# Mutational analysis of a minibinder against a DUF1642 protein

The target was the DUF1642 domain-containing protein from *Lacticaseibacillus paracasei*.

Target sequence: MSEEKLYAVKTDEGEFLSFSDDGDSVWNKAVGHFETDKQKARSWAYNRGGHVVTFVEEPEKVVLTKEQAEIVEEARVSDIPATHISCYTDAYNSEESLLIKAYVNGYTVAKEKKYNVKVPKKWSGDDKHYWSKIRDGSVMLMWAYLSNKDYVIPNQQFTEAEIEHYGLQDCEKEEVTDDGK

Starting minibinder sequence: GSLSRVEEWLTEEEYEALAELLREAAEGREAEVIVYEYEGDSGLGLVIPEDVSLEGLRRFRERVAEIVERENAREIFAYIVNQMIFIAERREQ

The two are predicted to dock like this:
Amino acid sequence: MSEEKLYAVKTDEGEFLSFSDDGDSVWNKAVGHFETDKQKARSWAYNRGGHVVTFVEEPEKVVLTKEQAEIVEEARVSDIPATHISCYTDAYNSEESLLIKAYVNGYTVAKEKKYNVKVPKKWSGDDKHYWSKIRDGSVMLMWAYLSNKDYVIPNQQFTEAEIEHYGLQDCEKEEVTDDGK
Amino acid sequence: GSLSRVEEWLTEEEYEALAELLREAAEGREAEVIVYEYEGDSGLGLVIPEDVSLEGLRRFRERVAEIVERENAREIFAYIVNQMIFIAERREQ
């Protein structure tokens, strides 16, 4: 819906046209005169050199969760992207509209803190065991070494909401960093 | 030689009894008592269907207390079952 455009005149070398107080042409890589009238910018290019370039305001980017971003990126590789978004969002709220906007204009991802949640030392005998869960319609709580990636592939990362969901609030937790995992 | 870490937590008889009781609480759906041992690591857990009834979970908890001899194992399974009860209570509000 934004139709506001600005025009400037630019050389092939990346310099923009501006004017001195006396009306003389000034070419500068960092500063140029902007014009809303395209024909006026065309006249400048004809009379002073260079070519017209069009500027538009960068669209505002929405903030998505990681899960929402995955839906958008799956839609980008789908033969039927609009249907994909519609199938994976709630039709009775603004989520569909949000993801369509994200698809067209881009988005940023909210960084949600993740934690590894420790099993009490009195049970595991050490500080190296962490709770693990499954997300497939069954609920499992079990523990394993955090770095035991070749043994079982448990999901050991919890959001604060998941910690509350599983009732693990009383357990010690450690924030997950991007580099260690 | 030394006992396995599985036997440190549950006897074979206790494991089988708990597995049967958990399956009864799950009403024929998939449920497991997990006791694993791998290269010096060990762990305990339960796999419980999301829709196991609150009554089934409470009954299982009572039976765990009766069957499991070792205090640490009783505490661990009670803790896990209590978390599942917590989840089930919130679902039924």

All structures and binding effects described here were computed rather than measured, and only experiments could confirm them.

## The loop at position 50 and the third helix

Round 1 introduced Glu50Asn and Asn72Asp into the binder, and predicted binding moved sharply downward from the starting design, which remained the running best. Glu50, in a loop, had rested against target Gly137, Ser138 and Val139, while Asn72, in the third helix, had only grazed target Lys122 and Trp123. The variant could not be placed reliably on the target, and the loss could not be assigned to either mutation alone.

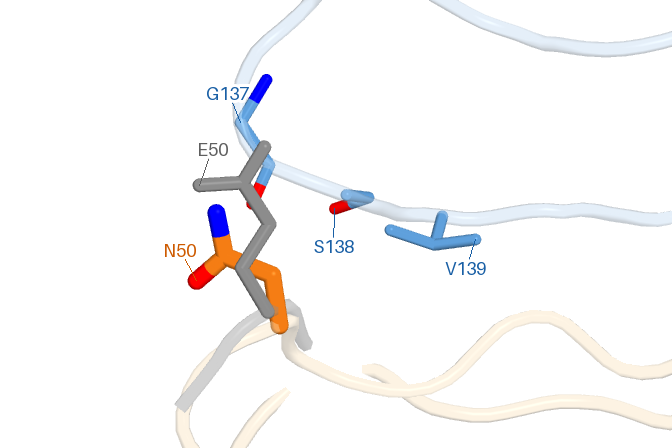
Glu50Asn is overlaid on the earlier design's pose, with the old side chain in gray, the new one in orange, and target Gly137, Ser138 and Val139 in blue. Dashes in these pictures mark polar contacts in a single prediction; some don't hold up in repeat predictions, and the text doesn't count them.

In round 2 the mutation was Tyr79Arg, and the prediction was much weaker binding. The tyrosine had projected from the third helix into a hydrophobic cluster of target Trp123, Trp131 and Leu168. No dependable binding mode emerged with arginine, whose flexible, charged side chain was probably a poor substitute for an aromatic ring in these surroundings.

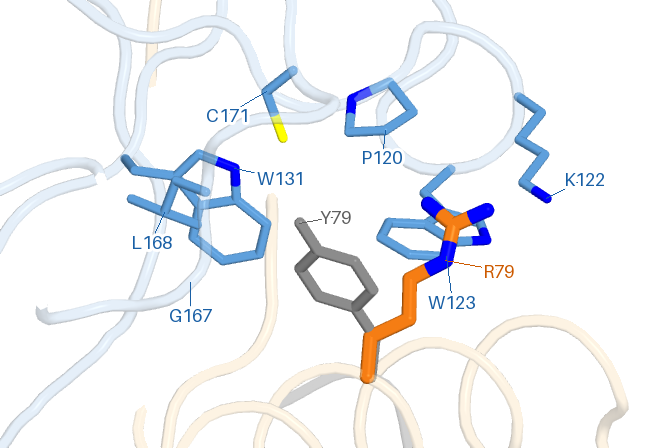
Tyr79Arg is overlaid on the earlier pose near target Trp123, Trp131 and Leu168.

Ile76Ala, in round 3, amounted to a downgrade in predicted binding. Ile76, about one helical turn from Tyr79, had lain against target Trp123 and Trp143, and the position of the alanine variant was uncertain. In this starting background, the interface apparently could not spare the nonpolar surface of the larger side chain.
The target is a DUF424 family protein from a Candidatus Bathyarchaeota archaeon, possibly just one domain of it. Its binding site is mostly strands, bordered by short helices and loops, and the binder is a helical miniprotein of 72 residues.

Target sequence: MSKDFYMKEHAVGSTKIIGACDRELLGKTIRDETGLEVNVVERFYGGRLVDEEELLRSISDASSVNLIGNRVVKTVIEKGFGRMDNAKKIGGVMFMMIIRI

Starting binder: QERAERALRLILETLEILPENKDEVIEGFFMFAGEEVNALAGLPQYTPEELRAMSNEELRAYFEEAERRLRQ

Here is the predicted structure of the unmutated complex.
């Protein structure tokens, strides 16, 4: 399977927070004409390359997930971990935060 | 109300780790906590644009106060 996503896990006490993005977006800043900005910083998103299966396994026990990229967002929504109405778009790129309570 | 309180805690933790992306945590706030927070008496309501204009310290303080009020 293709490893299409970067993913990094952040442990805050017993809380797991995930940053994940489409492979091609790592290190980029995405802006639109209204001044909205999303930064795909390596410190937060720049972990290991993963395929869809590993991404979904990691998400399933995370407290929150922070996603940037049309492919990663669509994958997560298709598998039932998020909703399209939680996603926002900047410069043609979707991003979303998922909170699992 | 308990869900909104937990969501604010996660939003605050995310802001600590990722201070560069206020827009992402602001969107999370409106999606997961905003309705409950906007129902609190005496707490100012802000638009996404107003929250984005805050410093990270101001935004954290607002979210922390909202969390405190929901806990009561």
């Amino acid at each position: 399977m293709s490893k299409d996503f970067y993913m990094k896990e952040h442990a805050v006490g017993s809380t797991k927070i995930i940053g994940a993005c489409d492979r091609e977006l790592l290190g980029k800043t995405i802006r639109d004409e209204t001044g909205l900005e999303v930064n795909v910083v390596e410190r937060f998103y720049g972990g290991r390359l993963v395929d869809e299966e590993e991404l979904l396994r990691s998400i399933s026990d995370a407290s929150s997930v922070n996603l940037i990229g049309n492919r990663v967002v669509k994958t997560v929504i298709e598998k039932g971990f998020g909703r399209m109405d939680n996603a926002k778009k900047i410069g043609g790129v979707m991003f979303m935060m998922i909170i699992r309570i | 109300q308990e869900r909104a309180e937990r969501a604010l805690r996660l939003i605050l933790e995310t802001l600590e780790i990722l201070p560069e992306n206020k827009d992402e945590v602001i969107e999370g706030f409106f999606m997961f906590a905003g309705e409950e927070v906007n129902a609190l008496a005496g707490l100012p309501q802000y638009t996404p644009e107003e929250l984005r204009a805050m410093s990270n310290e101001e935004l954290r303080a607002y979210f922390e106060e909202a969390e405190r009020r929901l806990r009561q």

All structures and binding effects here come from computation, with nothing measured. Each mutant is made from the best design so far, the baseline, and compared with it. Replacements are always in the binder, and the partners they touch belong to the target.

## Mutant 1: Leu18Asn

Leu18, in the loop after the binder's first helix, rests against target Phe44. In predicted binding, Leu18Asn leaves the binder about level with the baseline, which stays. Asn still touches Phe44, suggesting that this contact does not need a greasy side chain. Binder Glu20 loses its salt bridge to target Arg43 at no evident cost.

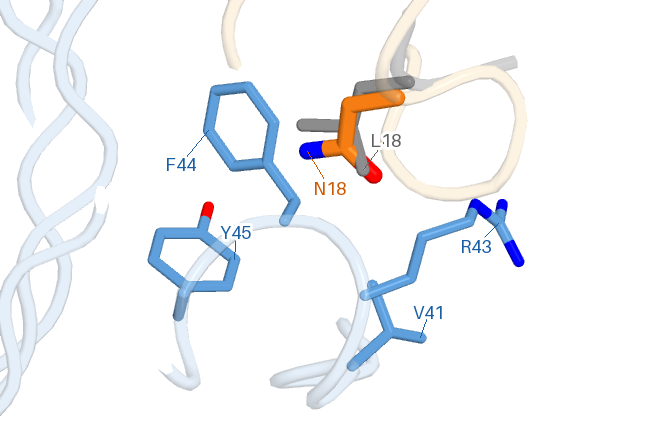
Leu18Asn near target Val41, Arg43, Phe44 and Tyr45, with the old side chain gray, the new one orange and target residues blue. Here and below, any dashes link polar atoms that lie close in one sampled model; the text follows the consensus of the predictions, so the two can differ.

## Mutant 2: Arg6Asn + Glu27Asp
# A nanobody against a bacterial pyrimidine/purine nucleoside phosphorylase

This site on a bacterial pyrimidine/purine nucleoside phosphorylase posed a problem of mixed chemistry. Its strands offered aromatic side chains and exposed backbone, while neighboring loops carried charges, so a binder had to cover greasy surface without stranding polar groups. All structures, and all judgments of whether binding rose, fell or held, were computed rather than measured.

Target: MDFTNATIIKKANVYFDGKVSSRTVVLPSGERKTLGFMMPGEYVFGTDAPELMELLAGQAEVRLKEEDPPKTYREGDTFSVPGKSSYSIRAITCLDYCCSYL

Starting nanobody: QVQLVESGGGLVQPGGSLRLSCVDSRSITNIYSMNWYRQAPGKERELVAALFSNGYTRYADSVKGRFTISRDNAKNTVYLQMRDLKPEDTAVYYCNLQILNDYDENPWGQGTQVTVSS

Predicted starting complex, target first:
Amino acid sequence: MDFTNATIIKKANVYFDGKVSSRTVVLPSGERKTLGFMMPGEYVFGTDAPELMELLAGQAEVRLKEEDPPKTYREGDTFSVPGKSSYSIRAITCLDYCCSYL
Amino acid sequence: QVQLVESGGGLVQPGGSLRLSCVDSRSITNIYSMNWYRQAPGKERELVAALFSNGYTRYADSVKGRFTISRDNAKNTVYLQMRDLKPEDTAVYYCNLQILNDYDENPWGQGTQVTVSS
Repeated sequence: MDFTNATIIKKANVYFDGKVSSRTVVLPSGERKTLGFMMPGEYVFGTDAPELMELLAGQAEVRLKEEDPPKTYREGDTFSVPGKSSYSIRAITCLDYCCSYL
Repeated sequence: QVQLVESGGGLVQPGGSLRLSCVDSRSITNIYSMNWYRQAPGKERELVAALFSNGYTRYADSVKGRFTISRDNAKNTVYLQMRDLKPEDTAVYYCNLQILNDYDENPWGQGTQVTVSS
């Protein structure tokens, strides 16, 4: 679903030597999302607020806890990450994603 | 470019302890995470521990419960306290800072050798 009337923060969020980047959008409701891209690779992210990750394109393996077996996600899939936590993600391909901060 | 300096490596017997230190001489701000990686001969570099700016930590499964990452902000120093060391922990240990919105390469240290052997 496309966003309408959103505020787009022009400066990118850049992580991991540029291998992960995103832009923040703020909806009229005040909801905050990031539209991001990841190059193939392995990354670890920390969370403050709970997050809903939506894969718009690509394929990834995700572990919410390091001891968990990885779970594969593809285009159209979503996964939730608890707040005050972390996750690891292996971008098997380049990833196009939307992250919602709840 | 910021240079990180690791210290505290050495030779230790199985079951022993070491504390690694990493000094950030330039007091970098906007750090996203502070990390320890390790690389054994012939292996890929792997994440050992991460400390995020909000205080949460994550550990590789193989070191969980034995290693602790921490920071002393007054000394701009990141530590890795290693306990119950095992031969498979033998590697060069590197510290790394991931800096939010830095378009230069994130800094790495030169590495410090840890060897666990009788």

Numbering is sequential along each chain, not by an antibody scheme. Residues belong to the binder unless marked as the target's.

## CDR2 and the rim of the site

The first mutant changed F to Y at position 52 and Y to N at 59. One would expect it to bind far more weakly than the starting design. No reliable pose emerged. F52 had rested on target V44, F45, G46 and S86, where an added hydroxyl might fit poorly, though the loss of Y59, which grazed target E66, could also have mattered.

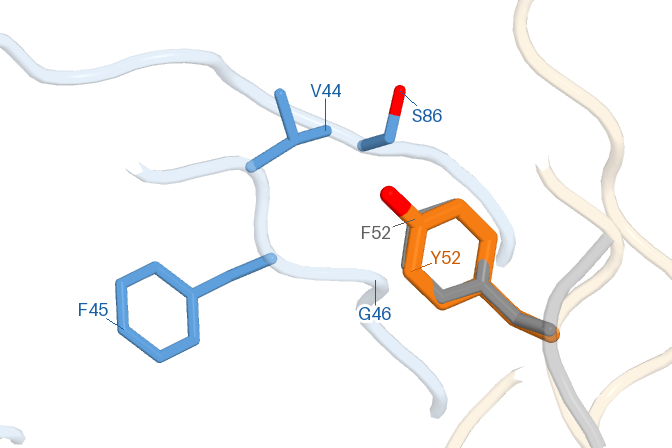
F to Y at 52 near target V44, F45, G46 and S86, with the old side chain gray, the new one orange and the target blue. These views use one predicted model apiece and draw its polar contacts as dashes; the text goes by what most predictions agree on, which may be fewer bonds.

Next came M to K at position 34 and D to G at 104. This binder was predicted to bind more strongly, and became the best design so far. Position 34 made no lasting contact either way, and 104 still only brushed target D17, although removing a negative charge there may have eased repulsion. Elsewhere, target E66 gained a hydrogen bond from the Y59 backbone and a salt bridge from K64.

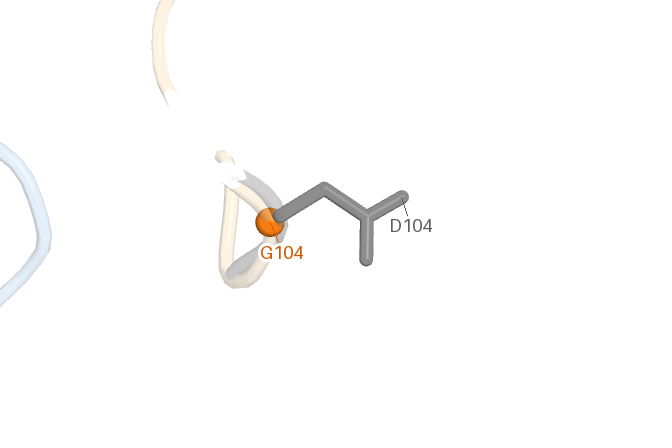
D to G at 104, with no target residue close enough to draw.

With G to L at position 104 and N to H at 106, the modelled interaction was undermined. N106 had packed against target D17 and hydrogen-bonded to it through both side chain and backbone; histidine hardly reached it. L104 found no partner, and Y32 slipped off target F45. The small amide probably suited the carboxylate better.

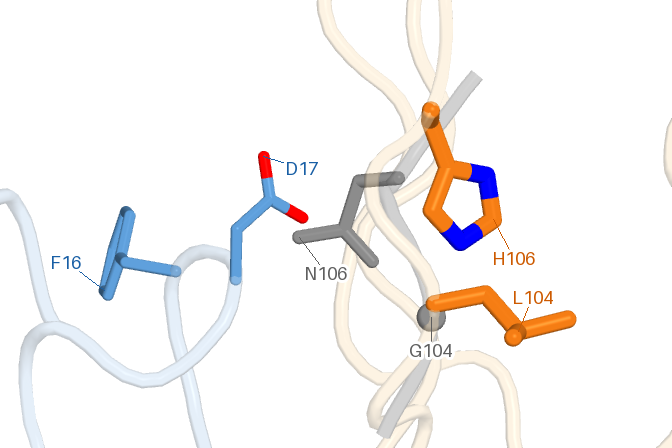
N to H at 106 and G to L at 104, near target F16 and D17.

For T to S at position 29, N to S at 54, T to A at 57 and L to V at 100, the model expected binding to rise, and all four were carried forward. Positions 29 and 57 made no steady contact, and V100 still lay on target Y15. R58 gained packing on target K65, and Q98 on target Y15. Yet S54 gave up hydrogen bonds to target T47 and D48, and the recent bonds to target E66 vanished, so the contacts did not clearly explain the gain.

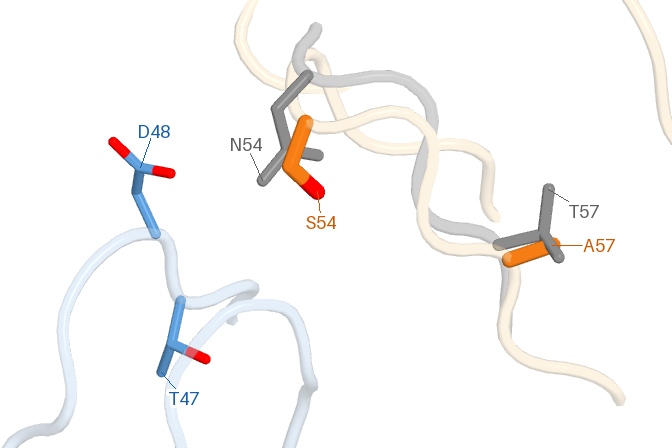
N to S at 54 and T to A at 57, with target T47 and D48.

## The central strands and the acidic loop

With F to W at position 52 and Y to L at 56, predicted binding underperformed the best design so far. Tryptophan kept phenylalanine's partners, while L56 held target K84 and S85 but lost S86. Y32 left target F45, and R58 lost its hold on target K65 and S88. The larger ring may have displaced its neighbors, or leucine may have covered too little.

**EXERCISE DIRECTIONS**.
Copy each line of the data that includes the word "MSEEKLYAVKTDEGEFLSFSDDGDSVWNKAVGHFETDKQKARSWAYNRGGHVVTFVEEPEKVVLTKEQAEIVEEARVSDIPATHISCYTDAYNSEESLLIKAYVNGYTVAKEKKYNVKVPKKWSGDDKHYWSKIRDGSVMLMWAYLSNKDYVIPNQQFTEAEIEHYGLQDCEKEEVTDDGK".

**RESULT OF THE TASK**.
Target sequence: MSEEKLYAVKTDEGEFLSFSDDGDSVWNKAVGHFETDKQKARSWAYNRGGHVVTFVEEPEKVVLTKEQAEIVEEARVSDIPATHISCYTDAYNSEESLLIKAYVNGYTVAKEKKYNVKVPKKWSGDDKHYWSKIRDGSVMLMWAYLSNKDYVIPNQQFTEAEIEHYGLQDCEKEEVTDDGK
Amino acid sequence: MSEEKLYAVKTDEGEFLSFSDDGDSVWNKAVGHFETDKQKARSWAYNRGGHVVTFVEEPEKVVLTKEQAEIVEEARVSDIPATHISCYTDAYNSEESLLIKAYVNGYTVAKEKKYNVKVPKKWSGDDKHYWSKIRDGSVMLMWAYLSNKDYVIPNQQFTEAEIEHYGLQDCEKEEVTDDGK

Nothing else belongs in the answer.